When GM introduced Saturn with great fanfare back in 1990 I wondered to myself “will this new GM brand ever be what it can be, or will it just become another tarnished brand added to the heap along with all the others”?Remember the “little” Cadillac brand – the Cimarron? Or, the Chevy – Vega? How …

When GM introduced Saturn with great fanfare back in 1990 I wondered to myself “will this new GM brand ever be what it can be, or will it just become another tarnished brand added to the heap along with all the others”?

Remember the “little” Cadillac brand – the Cimarron? Or, the Chevy – Vega? How about the Pontiac – Aztec, so ugly it appealed to no one? Most recently, Oldsmobile – “your fathers Oldsmobile”.

When introduced as a stand-alone company with great promises as GM’s answer to foreign competition, the Saturn brand was embraced by customers looking for a no frills, no haggling, utilitarian offering that “fit” their unique requirements at the time. Even some Toyota and Honda owners traded into the first Saturn models.

Loyal Saturn customers even had “love-in’s” at the Saturn plant in Spring Hill, Tennessee, much like Harley Owners Group (HOG) get togethers.

GM projected annual sales of 500,000 Saturns!

Needless to say that volume never materialized primarily because there just were not enough customers looking for that value proposition. This highlights the first marketing lesson to be learned from the Saturn experience.

Lesson One: There are only so many customers for every value proposition, not an infinite number.

GM has never been good at marketing and branding, and they certainly have never been very customer conscious.

My question is: “where did the 500,000 come from”? In the best year for Saturn (1994) only 286,000 were sold. That’s 43% less than forecast? Saturn sales have hobbled along at about 200,000 a year, plus or minus some since then. This year the Saturn share of the car market here will only be about 1.4%.

The first branding mistake was to reduce spending when it was needed most during the late embryonic and early growth years of the brand.
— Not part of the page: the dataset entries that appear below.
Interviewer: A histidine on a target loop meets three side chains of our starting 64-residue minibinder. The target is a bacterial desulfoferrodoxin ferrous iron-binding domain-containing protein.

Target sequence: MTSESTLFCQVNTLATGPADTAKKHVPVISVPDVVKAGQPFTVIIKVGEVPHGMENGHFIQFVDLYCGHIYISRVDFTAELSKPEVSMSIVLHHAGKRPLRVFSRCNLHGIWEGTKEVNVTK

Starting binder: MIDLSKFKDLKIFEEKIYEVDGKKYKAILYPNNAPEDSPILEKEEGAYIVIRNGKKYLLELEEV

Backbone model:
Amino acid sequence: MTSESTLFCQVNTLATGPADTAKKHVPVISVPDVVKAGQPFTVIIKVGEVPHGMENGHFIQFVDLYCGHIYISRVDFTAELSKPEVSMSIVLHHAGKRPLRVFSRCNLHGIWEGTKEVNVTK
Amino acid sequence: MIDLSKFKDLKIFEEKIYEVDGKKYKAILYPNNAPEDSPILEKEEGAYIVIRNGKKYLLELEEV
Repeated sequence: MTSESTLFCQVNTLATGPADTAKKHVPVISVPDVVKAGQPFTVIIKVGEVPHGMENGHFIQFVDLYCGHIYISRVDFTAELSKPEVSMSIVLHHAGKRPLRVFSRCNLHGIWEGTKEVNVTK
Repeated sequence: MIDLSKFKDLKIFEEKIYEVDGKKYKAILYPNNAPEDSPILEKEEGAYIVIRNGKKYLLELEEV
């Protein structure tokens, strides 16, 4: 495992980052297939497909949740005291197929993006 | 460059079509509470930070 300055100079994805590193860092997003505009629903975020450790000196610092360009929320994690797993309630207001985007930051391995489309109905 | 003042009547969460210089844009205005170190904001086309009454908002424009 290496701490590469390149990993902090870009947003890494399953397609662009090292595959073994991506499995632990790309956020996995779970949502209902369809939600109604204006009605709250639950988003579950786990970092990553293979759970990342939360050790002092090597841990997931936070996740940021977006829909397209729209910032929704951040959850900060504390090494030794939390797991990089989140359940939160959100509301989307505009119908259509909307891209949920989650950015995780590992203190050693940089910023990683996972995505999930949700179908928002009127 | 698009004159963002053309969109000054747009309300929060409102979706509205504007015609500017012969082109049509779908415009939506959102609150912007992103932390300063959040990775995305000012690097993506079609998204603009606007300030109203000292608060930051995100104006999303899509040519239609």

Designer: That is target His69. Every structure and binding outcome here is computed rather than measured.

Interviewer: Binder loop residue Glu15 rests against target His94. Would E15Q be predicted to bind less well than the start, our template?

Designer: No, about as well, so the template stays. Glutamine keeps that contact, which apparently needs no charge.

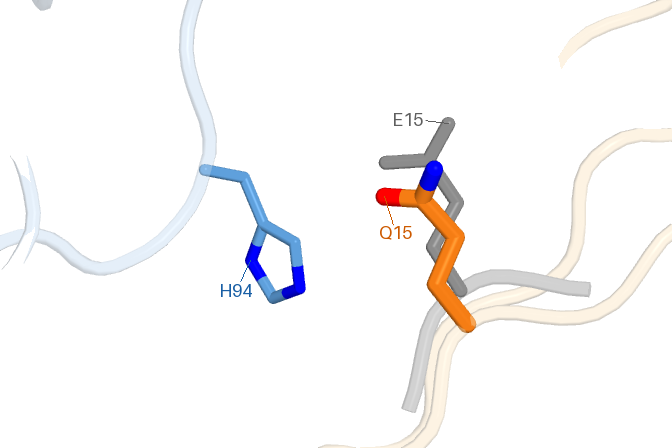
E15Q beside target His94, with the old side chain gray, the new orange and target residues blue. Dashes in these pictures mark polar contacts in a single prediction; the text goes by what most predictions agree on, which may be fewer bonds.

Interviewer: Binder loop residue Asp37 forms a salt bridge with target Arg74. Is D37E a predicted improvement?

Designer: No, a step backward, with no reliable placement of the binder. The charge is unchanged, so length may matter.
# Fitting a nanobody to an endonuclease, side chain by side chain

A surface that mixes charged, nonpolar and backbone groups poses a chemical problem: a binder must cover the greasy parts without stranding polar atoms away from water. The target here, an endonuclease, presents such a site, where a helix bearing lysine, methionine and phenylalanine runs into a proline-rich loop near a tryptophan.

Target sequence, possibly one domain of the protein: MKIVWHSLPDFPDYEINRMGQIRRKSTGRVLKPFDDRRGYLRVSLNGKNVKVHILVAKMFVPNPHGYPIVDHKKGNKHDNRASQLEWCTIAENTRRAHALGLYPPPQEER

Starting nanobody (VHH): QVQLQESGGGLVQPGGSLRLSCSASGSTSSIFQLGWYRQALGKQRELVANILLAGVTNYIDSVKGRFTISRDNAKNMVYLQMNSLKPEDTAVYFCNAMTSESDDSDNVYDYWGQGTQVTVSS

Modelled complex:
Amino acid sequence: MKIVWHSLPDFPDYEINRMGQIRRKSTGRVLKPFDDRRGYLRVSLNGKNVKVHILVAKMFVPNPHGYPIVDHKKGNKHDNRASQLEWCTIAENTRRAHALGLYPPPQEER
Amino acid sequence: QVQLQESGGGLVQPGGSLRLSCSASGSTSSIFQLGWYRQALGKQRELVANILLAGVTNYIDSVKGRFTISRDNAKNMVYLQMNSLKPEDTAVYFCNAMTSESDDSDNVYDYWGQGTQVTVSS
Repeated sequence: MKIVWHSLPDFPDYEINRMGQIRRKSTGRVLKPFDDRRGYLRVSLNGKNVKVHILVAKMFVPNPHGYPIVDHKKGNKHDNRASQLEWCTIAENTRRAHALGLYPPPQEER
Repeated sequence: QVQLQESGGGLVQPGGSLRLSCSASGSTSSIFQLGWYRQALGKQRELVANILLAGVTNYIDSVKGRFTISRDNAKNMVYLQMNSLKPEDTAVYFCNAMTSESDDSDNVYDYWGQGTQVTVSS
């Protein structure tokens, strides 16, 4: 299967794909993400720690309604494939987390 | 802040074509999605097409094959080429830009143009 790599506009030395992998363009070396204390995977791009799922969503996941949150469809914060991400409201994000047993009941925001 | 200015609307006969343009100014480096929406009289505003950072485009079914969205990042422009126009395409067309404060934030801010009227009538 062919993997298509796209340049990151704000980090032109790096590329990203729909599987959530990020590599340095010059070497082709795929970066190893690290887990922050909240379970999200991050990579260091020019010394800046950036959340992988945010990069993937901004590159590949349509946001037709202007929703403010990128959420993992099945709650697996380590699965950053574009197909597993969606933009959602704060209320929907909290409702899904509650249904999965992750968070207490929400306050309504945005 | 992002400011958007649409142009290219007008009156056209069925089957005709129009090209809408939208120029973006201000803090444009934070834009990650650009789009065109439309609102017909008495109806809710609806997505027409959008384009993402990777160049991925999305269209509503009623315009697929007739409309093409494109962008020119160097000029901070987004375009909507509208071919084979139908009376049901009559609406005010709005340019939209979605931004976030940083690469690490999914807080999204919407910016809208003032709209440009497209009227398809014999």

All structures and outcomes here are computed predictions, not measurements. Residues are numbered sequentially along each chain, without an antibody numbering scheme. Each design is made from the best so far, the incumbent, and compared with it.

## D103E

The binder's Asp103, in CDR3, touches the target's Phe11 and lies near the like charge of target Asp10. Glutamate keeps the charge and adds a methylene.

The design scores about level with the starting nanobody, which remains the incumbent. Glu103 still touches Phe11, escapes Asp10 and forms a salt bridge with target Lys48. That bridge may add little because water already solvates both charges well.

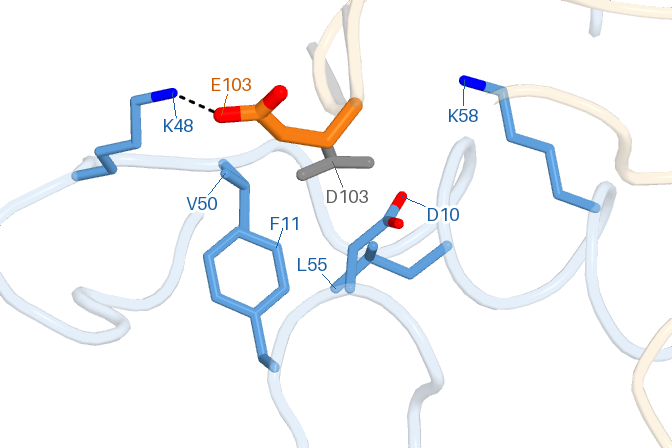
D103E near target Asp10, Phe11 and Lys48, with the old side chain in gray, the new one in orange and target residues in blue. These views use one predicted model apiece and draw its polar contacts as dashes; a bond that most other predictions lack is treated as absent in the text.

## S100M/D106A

Brand equity results from the continuous investment in promoting the brand, as I have illustrated in earlier columns.

It’s about share of mind. Not only do you have to invest to get a share of mind, you also have to continue to invest to keep it!

Shifting management, the pursuit of other car style trends, and financial stresses doomed the Saturn brand. After having its best year in 1994, Saturn was abruptly relegated from the initial concept of a separate entity with its own identity, to become part of the parent company’s “small-car operations”.

Worse yet, after being relegated to “one of many,” no new Saturn models were developed for the next five years! Guess what happened? All the original Saturn owners and those that they convinced to buy a Saturn, and who were anxiously awaiting the next generation of Saturn models, tired of waiting and bought another foreign brand.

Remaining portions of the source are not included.